■ Task directions:
Which lines in the records below include the word "bonds"? Report each of them in full.

(Stored entries)
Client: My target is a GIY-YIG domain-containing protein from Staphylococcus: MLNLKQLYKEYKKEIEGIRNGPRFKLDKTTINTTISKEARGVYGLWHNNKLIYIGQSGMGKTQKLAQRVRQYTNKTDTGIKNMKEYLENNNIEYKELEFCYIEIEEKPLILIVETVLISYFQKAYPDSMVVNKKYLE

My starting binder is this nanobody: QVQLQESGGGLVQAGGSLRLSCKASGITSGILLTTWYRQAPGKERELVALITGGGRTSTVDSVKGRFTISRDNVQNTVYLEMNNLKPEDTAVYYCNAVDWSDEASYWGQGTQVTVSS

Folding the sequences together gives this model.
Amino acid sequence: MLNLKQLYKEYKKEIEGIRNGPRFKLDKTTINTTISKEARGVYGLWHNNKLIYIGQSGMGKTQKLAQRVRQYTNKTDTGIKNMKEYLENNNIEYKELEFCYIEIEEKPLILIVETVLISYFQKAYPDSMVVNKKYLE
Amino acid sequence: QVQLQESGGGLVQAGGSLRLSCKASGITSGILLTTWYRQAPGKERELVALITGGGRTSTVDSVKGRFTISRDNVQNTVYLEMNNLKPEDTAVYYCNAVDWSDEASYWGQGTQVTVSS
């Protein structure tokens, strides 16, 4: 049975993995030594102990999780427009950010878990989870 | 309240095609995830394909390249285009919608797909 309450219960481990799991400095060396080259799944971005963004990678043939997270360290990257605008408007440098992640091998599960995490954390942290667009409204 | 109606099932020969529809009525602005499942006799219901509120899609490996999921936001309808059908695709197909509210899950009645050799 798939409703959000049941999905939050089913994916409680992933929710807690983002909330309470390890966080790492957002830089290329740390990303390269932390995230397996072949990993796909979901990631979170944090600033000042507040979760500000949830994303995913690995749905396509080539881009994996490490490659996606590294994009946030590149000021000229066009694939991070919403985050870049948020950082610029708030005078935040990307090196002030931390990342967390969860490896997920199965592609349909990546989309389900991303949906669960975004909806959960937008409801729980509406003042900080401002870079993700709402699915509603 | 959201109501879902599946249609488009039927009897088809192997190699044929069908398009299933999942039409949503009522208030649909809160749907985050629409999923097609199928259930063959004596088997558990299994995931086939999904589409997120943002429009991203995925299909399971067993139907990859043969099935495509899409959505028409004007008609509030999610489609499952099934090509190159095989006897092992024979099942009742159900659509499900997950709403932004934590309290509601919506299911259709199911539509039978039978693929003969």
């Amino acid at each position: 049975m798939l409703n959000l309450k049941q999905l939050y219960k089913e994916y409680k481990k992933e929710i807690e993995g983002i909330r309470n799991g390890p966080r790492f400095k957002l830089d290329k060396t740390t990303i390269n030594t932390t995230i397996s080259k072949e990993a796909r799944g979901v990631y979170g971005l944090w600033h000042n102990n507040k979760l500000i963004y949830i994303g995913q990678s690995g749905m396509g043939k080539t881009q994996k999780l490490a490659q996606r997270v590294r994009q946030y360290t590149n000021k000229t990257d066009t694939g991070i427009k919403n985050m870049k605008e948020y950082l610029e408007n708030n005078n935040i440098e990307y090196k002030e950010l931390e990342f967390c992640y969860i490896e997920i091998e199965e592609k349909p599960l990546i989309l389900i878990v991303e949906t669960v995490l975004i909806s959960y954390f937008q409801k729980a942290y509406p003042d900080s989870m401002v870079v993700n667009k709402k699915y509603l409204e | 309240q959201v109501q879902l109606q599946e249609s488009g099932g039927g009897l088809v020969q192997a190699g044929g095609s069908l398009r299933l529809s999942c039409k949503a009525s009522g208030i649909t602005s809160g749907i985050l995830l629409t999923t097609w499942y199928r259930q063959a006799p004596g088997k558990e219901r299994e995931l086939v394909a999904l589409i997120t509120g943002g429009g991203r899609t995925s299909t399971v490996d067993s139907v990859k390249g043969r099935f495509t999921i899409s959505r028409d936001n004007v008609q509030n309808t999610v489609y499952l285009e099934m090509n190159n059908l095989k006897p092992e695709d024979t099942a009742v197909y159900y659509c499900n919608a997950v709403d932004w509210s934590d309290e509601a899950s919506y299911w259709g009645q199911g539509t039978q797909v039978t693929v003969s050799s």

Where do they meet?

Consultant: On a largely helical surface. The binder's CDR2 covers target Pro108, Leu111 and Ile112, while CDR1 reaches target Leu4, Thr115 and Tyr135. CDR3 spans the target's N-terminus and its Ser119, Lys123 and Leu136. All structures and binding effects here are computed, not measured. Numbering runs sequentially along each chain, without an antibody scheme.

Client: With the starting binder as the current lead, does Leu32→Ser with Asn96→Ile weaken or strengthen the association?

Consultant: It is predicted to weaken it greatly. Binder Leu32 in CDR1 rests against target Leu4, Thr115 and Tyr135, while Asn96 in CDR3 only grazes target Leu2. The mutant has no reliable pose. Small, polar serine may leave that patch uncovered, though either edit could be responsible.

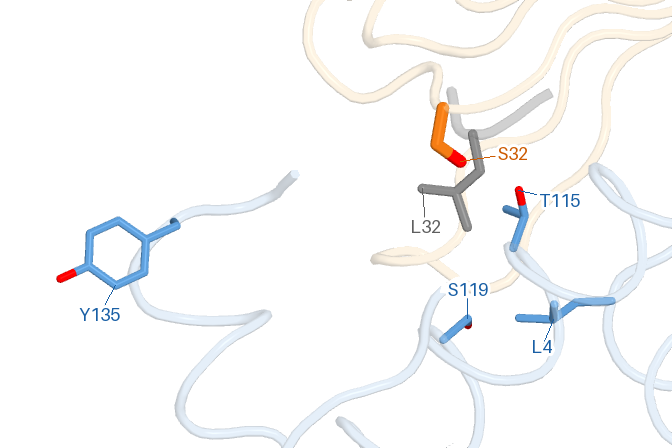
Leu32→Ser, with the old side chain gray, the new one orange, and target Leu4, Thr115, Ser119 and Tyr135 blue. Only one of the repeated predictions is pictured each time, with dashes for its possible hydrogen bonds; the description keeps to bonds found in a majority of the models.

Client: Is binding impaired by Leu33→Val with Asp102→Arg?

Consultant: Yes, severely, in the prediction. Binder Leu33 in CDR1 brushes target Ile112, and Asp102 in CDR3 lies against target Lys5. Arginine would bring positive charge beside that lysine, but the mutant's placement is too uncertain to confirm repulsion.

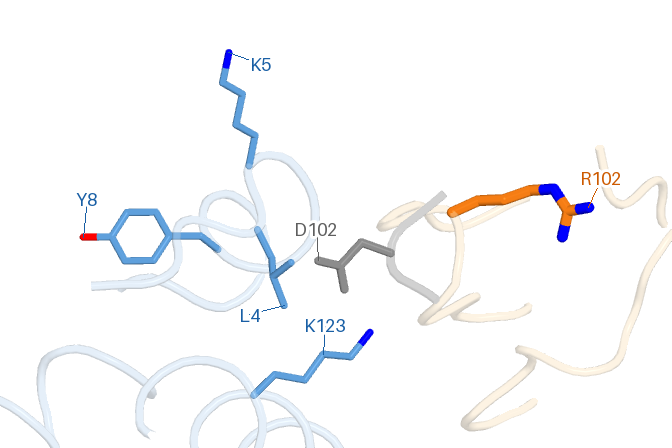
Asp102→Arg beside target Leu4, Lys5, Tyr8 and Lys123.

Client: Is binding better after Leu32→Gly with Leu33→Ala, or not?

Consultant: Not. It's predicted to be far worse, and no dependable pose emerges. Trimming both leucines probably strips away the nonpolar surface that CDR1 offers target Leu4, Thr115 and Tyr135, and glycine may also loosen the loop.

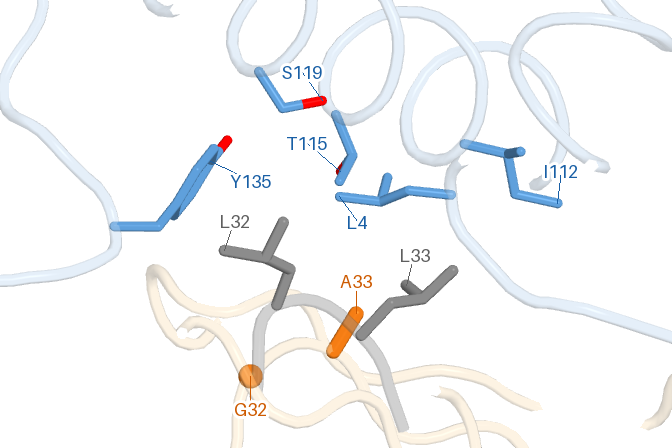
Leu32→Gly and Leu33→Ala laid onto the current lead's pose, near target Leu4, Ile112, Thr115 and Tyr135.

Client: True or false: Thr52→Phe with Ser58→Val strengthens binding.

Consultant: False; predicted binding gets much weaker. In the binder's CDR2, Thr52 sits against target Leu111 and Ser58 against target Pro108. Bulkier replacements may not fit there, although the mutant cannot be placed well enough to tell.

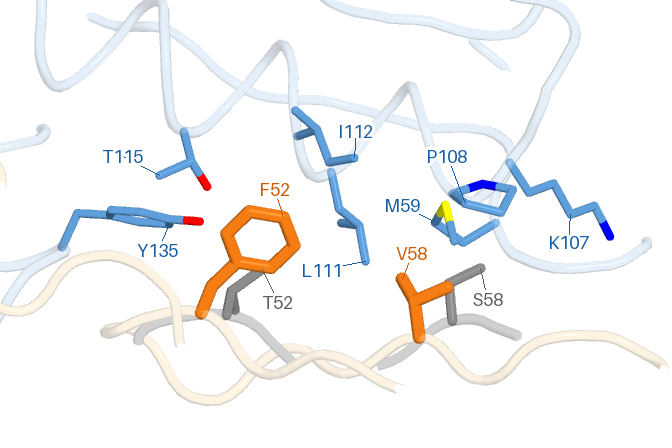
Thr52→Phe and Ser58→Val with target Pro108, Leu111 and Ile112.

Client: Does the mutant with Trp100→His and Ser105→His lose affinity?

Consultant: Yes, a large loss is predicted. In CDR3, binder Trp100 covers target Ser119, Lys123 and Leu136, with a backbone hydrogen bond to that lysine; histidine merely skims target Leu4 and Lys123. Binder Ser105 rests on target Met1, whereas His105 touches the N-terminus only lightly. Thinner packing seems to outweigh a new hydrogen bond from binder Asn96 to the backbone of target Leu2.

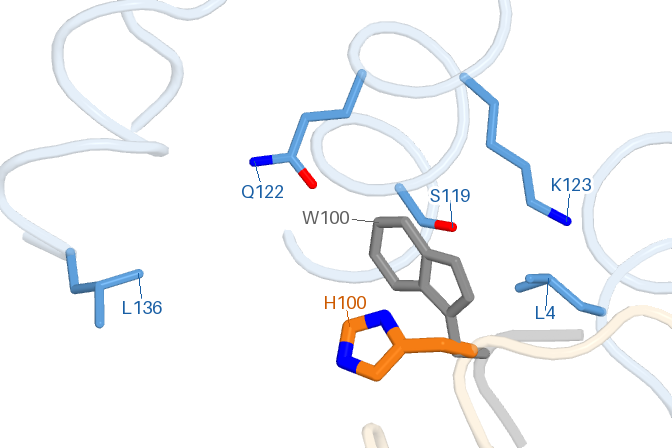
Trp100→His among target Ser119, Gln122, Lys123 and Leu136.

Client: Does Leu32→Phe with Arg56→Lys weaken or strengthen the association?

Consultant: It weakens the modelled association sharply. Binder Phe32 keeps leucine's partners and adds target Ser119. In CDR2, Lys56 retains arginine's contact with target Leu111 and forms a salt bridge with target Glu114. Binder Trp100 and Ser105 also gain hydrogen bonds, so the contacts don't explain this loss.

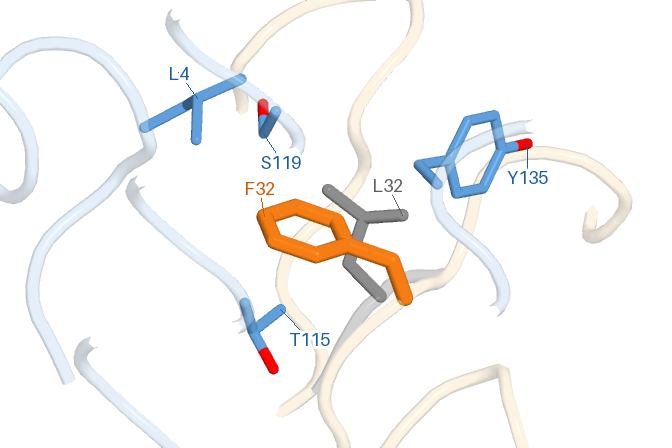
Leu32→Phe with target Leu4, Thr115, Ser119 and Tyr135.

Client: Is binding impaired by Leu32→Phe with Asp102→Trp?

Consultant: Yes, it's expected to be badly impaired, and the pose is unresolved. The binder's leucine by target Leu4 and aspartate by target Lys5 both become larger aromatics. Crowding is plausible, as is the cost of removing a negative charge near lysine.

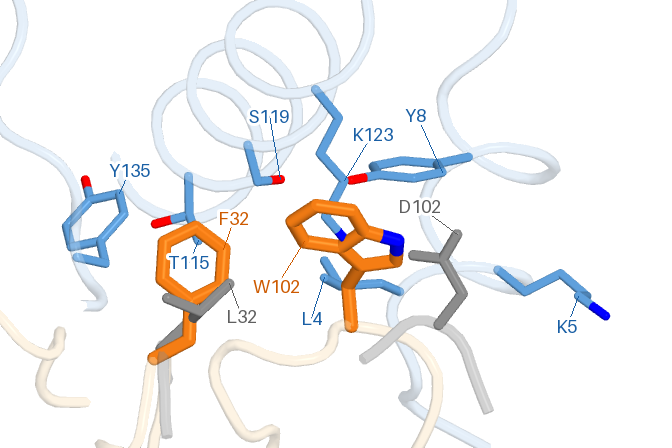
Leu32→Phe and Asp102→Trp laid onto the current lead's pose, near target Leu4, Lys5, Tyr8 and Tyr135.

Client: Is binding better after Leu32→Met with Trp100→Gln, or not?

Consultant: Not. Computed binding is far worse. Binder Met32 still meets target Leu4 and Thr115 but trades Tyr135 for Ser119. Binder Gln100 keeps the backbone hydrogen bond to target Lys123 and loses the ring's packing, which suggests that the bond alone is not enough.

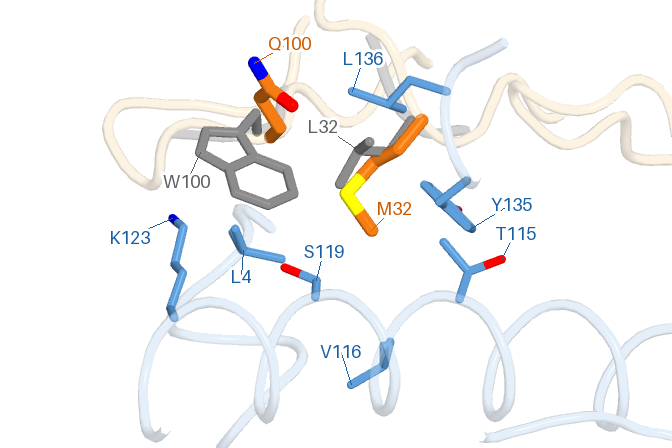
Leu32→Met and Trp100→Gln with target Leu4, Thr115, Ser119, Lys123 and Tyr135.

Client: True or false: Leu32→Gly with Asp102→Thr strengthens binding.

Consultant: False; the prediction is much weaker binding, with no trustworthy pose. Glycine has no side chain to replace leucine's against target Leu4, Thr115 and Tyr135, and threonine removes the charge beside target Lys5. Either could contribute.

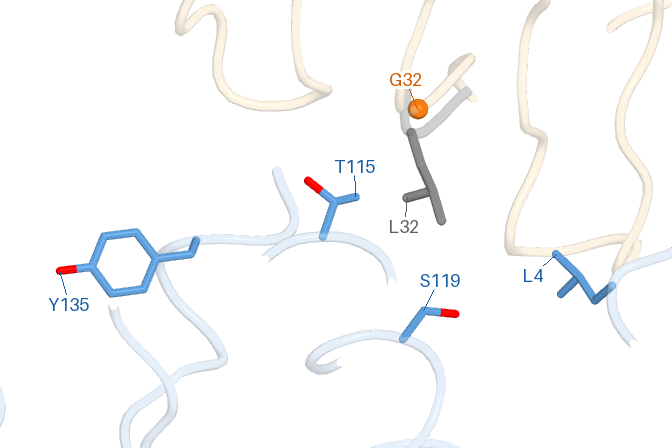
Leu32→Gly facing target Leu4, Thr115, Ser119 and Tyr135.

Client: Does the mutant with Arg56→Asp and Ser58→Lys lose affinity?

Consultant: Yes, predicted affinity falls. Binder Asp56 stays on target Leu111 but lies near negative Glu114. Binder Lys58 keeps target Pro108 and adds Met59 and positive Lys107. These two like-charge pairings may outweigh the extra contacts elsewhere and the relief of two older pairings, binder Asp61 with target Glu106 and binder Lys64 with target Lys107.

■ Written solution:
Leu32→Ser, with the old side chain gray, the new one orange, and target Leu4, Thr115, Ser119 and Tyr135 blue. Only one of the repeated predictions is pictured each time, with dashes for its possible hydrogen bonds; the description keeps to bonds found in a majority of the models.
Consultant: It weakens the modelled association sharply. Binder Phe32 keeps leucine's partners and adds target Ser119. In CDR2, Lys56 retains arginine's contact with target Leu111 and forms a salt bridge with target Glu114. Binder Trp100 and Ser105 also gain hydrogen bonds, so the contacts don't explain this loss.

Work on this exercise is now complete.